Jedziemy z tym koksem
Podczas pobytu Wiślaków na zgrupowaniu w Zakopanem, doszło do niecodziennego zdarzenia. Dwaj dowcipni koledzy zawiesili jedyne buty Andrzeja Iwana na szczycie drzewa przed ich hotelem. Zapewne spotkałaby ich za to niemała kara, gdyby nie dyplomatyczne zabiegi Władysława Giergiela, kierownika druzyny, który najpierw wytropił sprawców, a potem ... zataił ich czyn przed władzami klubu. Kary jednak nie uniknęli - w ramach rozgrzewki wrzucili do hotelowych piwnic kilka ton koksu.

Obcy leci!
Podczas rozgrywanego w okresie okupacji Turnieju Błyskawicznego Wisła uległa Cracovii 2:0. Władysław Giergiel winę za porażkę zrzucił na kibiców Cracovii, którzy podstępem odwracali uwagę Jerzego Jurowicza od jego bramkarskich obowiązków. Wiedzieli bowiem, że oczkiem w głowie Jurowicza były jego hodowane nieopodal rasowe gołębie i Jurowicz ciągle obawiał się, że cenne ptaki odlecą z ocymi. Podczas meczu jeden kibic Pasów wypuścił przyniesione przez siebie gołąbki i ilekroć Cracovia zbliżała się do bramki Jurowicza, odwracał jego uwagę od gry, krzycząc "Obcy leci!". Udało się dwa razy ...

Niech nam żyje PRL
Podczas pochodu pierwszomajowego żona Adama Wapiennika niechcący upuściła szturmówkę. Natychmiastowy donos do odpowiednich władz sprawił, że ... Adam Wapiennik został dożywotnio zdyskwalifikowany! W uzasadnieniu napisano, że nie umiał "wywierać na swych najbliższych pozytywnego wpływu". Kara, dodajmy, dotyczyła wszystkich dziedzin sportu! Zrozpaczonemu piłkarzowi pomógł broniący się przed spadkiem ŁKS - władze łódzkiego klubu znalazły sposób na anulowanie kary pod warunkiem, że Wapiennik zostanie ich zawodnikiem. W takich niezwykłych okolicznościach piłkarz Wisły zmienił klub.

Bo piłka nie taka...
Na początku października 1956 roku Wisła grała mecz towarzyski z brazylijskim Belo Horizonte. Goście przywieźli ze sobą nieznany Wiślakom model lekkiej piłki, z którą w ogóle nie umieli sobie poradzić. Wszystko wskazywało na to, że jubileuszowe spotkanie zakończy się porażką gospodarzy. Na szczęście piłkę wymieniono, gdy po kolejnym wrzucie z autu nagle uszło z niej powietrze. Jak się później okazało, Mieczysław Gracz obserwujący mecz spoza linii boiska, przechwycił piłkę opuszczającą boisko, przekłuł ją dyskretnie szpilką od odznaki Wisły, a następnie podał zawodnikowi rzucającemu z autu! (Wisła wygrała ten mecz po kontrowersyjnym karnym w ostatnich sekundach...)

Dzień Trampisza
14 września 1957 roku Wisła grała u siebie z Polonią Bytom. Decyzje sędziego, wynik i komentarze krakowskich kibiców nie podobały się kapitanowi gości, Kazimierzowi Trampiszowi, który w ramach protestu ściągnął spodenki a obnażoną tylną część ciała wypiął w stronę trybun! Incydent zakończył się dyskwalifikacją nieszczęsnego kapitana.
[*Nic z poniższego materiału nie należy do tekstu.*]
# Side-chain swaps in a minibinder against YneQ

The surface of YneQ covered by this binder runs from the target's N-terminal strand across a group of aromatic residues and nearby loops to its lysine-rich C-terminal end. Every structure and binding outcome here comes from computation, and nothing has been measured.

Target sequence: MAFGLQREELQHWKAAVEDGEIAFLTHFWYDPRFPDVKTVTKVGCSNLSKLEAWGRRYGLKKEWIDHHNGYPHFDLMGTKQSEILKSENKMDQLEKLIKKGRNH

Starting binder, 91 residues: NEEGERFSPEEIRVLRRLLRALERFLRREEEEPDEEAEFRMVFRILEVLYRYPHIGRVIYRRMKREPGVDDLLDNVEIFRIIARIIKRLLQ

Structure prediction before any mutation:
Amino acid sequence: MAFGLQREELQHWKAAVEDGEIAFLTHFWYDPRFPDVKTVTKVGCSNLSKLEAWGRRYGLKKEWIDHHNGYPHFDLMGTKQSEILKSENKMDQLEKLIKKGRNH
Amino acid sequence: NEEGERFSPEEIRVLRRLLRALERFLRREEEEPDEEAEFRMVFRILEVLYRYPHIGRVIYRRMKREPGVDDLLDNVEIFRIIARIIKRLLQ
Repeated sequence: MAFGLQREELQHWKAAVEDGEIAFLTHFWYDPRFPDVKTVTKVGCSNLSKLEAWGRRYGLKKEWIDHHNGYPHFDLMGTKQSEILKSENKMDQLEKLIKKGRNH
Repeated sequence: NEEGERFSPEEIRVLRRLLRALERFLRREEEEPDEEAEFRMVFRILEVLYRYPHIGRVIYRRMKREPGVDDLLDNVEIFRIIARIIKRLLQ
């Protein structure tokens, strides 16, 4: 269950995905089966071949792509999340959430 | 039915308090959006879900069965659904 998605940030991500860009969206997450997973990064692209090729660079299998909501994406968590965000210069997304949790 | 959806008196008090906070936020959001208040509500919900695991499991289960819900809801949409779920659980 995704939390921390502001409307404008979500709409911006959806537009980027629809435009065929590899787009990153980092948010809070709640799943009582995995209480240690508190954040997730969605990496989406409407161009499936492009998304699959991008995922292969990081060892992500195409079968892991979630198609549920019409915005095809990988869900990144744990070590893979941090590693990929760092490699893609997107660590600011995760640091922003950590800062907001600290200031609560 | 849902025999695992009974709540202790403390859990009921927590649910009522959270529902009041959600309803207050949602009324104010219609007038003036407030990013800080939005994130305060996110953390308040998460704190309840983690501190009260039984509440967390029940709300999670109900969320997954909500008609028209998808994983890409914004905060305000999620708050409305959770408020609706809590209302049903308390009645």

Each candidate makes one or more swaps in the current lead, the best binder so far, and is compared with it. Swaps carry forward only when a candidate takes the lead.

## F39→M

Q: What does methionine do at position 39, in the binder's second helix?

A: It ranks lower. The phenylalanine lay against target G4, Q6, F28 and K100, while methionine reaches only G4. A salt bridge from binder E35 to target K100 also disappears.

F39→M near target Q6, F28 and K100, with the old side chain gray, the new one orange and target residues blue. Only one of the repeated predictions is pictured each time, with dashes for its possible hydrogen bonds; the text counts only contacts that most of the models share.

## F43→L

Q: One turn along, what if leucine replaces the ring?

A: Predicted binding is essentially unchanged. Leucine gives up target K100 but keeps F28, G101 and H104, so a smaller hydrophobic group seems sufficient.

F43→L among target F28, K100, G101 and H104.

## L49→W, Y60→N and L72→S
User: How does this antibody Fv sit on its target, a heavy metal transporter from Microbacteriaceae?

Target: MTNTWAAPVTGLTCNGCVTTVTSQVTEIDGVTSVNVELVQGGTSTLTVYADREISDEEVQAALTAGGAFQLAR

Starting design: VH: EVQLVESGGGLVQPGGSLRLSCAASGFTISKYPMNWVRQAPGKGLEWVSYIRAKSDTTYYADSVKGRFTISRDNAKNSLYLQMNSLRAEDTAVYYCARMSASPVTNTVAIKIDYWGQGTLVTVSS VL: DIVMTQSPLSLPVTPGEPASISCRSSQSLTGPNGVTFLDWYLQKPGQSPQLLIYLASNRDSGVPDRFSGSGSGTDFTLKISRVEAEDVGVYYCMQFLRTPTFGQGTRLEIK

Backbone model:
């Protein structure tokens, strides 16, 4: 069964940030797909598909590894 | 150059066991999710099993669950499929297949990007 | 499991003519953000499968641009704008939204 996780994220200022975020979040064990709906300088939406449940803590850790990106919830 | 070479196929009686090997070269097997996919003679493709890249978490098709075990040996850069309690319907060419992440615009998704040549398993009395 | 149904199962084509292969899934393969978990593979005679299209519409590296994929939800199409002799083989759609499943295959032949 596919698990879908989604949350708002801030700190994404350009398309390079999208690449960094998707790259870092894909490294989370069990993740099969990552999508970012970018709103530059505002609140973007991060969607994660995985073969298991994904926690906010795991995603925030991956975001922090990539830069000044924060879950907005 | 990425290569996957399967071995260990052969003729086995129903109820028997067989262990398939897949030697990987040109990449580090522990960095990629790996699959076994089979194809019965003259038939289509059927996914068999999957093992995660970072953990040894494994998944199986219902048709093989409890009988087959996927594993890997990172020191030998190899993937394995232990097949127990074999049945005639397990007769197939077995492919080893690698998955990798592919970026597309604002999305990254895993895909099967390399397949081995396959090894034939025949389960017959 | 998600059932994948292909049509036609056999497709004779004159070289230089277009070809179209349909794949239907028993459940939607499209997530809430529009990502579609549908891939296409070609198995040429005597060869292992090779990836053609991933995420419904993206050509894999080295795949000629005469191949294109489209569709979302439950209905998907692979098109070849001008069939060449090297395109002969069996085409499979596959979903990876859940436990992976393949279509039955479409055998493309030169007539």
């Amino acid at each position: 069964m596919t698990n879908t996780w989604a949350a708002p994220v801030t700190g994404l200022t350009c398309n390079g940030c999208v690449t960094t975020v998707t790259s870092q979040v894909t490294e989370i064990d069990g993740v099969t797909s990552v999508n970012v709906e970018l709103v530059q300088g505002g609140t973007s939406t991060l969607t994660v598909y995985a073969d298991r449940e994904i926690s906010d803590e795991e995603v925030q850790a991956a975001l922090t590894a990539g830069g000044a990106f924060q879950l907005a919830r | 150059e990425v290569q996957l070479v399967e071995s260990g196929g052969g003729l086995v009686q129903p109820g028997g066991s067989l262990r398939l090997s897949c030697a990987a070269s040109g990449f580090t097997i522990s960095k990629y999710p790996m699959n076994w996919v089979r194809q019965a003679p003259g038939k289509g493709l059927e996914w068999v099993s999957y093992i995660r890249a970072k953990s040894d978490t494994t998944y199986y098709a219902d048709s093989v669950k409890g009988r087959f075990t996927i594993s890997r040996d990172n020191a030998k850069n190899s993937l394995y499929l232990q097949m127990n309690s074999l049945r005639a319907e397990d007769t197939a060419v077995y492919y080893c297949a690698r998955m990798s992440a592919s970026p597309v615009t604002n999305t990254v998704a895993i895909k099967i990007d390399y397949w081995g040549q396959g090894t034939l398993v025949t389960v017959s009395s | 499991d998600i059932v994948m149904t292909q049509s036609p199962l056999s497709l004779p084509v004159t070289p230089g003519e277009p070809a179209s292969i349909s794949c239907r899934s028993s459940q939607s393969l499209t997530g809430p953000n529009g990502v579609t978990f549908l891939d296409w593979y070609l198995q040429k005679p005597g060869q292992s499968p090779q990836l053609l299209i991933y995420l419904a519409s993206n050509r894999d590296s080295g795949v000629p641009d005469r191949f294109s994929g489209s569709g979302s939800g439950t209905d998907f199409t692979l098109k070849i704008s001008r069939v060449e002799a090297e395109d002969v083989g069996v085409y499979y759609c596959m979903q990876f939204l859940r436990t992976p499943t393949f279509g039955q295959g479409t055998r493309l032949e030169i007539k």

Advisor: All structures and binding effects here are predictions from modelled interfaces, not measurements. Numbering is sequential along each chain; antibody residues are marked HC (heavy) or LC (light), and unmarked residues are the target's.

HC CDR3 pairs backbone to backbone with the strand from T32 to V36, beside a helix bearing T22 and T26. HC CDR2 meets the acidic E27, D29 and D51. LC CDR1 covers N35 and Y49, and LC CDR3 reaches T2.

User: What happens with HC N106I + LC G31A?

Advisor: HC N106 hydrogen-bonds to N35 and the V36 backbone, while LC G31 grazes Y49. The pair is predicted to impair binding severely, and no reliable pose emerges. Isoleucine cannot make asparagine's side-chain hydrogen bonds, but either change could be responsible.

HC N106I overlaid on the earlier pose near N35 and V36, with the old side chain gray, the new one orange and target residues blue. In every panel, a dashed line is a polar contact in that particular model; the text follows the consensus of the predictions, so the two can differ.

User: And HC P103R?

Bez buta Kiedy Stanisław Flanek trafił do Wisły, Henryk Reyman zauważył, że lepiej posługuje się on lewą nogą. Zalecił mu wówczas, by zdjął lewy but i podczas treningów grał tylko w prawym. Metoda okazała się bezcenna w skutkach.

Bez butów W 1951 roku podczas spotkania z Legią Mieczysław Gracz zgubił korki w butach. Zdenerwowany, wyrzucił buty poza boisko, a mecz dokończył grając w samych skarpetkach. Mało tego, grając bez butów strzelił warszawiakom dwa gole!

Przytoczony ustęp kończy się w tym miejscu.